これまで開発した「CO2冷媒ヒートポンプ給湯機(エコキュート)」について、省エネルギーやCO2排出抑制による環境保全をより一層推進するため、高効率化などの技術開発を推進するとともに、その他のヒートポンプ技術や蓄熱・蓄電利用技術につても高効率化、コンパクト化に向けて取り組みます。

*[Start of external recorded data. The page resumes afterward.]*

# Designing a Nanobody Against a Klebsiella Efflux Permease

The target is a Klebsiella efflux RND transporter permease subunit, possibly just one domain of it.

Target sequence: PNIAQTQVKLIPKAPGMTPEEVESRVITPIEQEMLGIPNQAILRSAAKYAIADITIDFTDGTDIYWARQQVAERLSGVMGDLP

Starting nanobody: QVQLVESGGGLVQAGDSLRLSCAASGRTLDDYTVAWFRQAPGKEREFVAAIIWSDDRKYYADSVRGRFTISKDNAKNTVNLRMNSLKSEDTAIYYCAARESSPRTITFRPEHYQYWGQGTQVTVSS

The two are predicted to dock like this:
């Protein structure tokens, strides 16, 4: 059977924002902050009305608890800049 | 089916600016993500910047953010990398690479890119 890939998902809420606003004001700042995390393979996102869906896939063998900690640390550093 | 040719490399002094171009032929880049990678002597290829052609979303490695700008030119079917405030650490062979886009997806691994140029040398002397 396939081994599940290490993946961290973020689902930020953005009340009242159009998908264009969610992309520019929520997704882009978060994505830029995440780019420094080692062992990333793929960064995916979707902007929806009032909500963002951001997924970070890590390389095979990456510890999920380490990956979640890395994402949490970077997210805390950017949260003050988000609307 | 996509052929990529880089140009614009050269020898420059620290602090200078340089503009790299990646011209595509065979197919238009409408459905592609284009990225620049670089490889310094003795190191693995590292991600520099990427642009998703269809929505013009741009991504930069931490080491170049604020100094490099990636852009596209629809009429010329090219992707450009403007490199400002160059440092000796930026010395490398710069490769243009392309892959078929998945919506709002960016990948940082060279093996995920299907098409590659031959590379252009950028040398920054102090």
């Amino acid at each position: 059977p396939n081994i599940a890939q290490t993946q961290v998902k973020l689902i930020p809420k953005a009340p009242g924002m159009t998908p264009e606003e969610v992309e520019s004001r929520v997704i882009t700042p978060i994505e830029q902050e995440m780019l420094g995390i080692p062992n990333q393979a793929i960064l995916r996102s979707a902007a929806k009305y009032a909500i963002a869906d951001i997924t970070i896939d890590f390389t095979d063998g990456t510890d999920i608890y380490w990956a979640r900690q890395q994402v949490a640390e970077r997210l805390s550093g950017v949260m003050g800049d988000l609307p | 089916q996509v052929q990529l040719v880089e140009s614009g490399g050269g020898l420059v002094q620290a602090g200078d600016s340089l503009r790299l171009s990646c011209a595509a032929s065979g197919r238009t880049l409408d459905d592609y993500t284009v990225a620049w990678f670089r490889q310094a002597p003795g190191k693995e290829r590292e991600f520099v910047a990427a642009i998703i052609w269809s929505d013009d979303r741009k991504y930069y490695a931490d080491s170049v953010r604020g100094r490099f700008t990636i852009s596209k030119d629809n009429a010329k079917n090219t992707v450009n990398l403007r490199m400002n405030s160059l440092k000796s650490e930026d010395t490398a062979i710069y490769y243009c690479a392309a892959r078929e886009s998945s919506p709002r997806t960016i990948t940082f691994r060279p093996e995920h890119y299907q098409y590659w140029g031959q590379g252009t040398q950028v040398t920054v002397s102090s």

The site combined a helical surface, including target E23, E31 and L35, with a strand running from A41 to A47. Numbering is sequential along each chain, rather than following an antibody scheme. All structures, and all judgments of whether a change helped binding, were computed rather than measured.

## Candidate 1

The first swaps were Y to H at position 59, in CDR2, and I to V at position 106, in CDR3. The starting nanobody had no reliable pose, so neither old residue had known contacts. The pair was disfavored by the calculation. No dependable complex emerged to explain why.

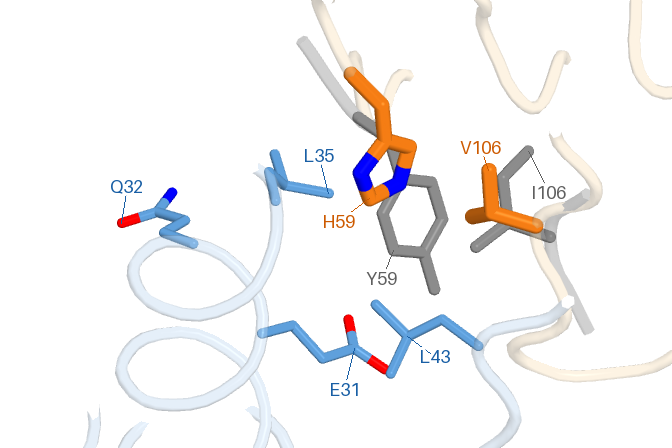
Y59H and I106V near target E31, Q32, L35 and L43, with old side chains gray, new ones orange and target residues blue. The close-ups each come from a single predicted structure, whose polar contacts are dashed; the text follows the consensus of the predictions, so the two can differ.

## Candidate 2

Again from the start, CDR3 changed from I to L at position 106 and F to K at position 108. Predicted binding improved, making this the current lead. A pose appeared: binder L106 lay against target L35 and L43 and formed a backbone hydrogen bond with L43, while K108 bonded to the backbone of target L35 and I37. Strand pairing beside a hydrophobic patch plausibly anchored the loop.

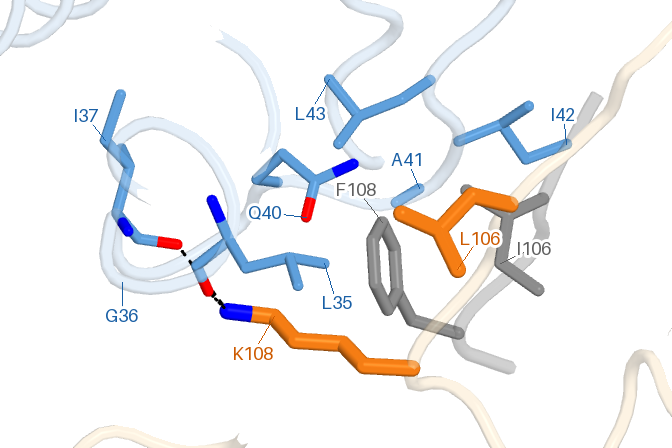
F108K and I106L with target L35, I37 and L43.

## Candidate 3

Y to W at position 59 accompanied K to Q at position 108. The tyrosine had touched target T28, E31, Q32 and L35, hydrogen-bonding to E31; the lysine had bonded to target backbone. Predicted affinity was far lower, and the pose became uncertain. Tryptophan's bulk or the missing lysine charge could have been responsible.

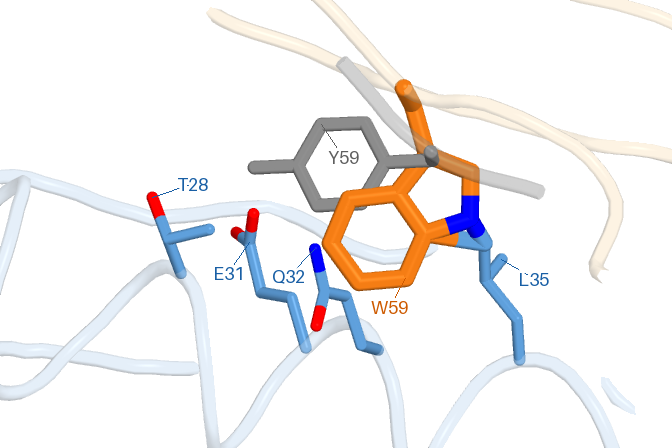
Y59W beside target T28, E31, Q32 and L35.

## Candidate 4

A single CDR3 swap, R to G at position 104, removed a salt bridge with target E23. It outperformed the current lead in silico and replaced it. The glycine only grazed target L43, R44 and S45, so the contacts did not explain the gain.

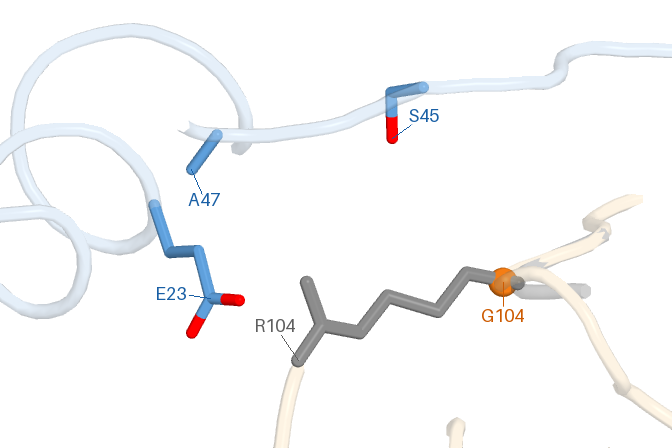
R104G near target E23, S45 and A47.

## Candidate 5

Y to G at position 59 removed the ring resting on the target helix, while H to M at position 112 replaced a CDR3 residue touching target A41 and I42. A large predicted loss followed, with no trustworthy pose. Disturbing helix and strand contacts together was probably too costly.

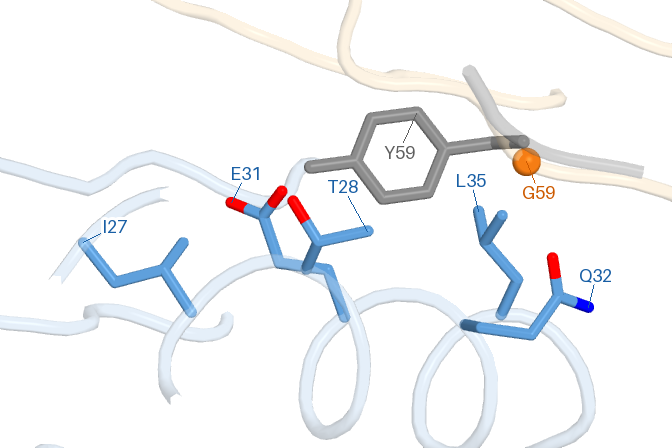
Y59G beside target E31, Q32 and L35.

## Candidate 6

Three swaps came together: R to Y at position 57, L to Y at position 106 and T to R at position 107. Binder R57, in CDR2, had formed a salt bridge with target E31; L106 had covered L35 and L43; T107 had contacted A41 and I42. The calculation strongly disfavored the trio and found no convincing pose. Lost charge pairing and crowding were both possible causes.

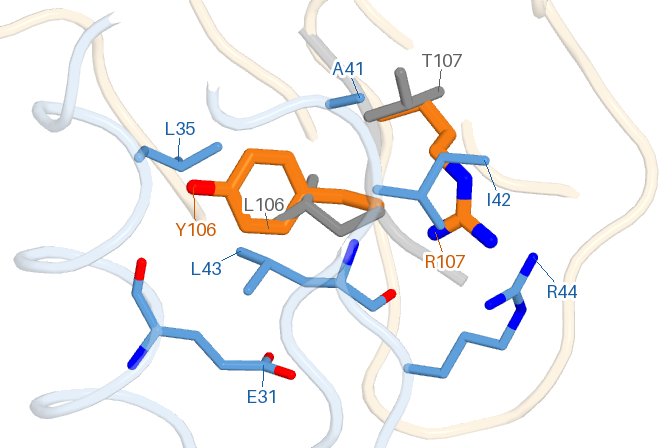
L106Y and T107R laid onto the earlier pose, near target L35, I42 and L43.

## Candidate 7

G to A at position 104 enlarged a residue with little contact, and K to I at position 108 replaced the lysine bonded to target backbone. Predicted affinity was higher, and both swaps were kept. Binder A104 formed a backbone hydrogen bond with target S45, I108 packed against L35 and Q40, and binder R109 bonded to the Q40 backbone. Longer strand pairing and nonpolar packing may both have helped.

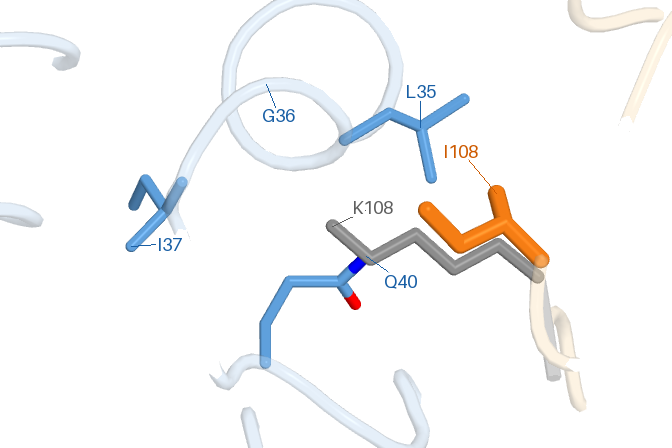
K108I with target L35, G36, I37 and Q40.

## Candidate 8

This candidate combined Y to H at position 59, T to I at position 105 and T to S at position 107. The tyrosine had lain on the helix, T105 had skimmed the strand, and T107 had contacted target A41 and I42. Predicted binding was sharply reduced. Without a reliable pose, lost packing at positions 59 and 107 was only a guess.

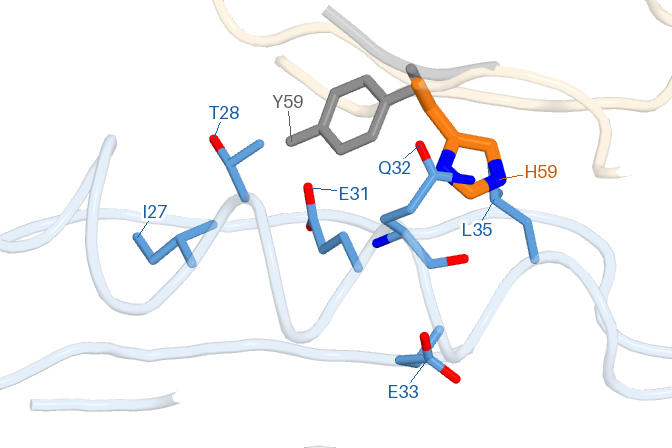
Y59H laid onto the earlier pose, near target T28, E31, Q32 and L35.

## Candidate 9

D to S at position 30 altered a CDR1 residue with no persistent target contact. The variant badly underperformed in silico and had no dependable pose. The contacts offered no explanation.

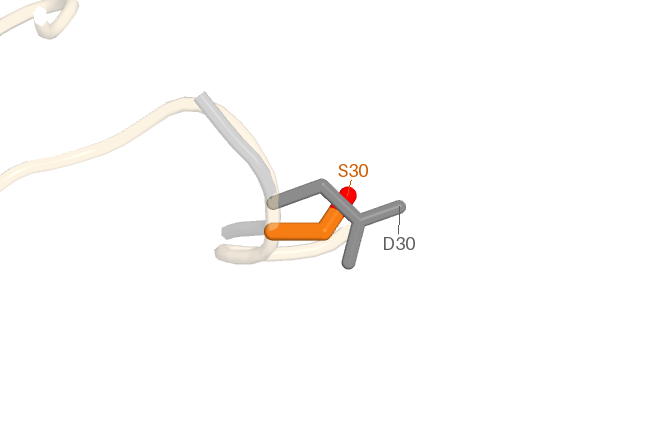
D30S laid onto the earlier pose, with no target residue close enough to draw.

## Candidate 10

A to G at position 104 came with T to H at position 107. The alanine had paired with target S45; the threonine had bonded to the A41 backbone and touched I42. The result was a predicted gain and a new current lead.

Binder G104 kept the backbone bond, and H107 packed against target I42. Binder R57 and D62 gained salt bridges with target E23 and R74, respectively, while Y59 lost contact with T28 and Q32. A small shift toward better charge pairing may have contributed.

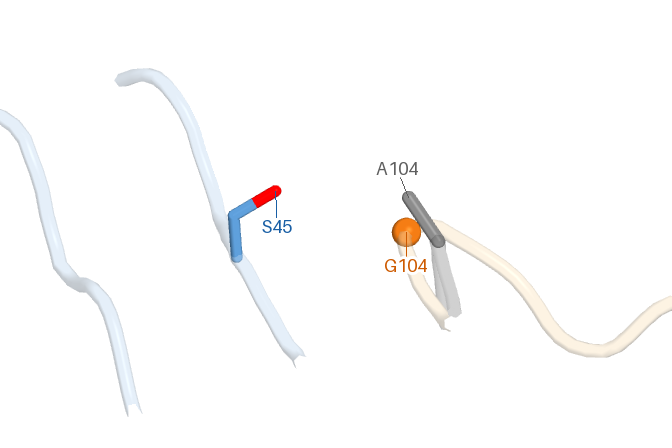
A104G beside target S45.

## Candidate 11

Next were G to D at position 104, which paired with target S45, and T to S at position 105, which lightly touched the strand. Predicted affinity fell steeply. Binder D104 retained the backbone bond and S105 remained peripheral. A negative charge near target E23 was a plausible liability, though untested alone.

また、電気自動車やプラグイン・ハイブリッド車は、ガソリン車と比較してCO2排出量を大幅に抑制できるなど環境性が高く、近年のリチウムイオン電池の性能向上などを背景に、各自動車メーカーでは本格的な普及に向けた開発を進めています。電気事業としても、走行実証実験や急速充電装置の開発等に取り組むとともに、電気自動車会社の実現に向けて、業務用車輌への電気自動車の導入や充電インフラの整備など、政策的・社会的な動向を踏まえながら調査・検討を進めていきます。

電気自動車について

2007年度における自動車全体からのCO2排出量は約2億1,800万トンであり、電気自動車やプラグイン・ハイブリッド車の普及が進めば、さらなるCO2抑制効果が期待できます。
仮に、我が国の全ての軽自動車が電気自動車に置き換わった場合、約2,500万t-CO2/年のCO2抑制効果が見込まれ、これは日本のCO2排出量の約2%に相当します。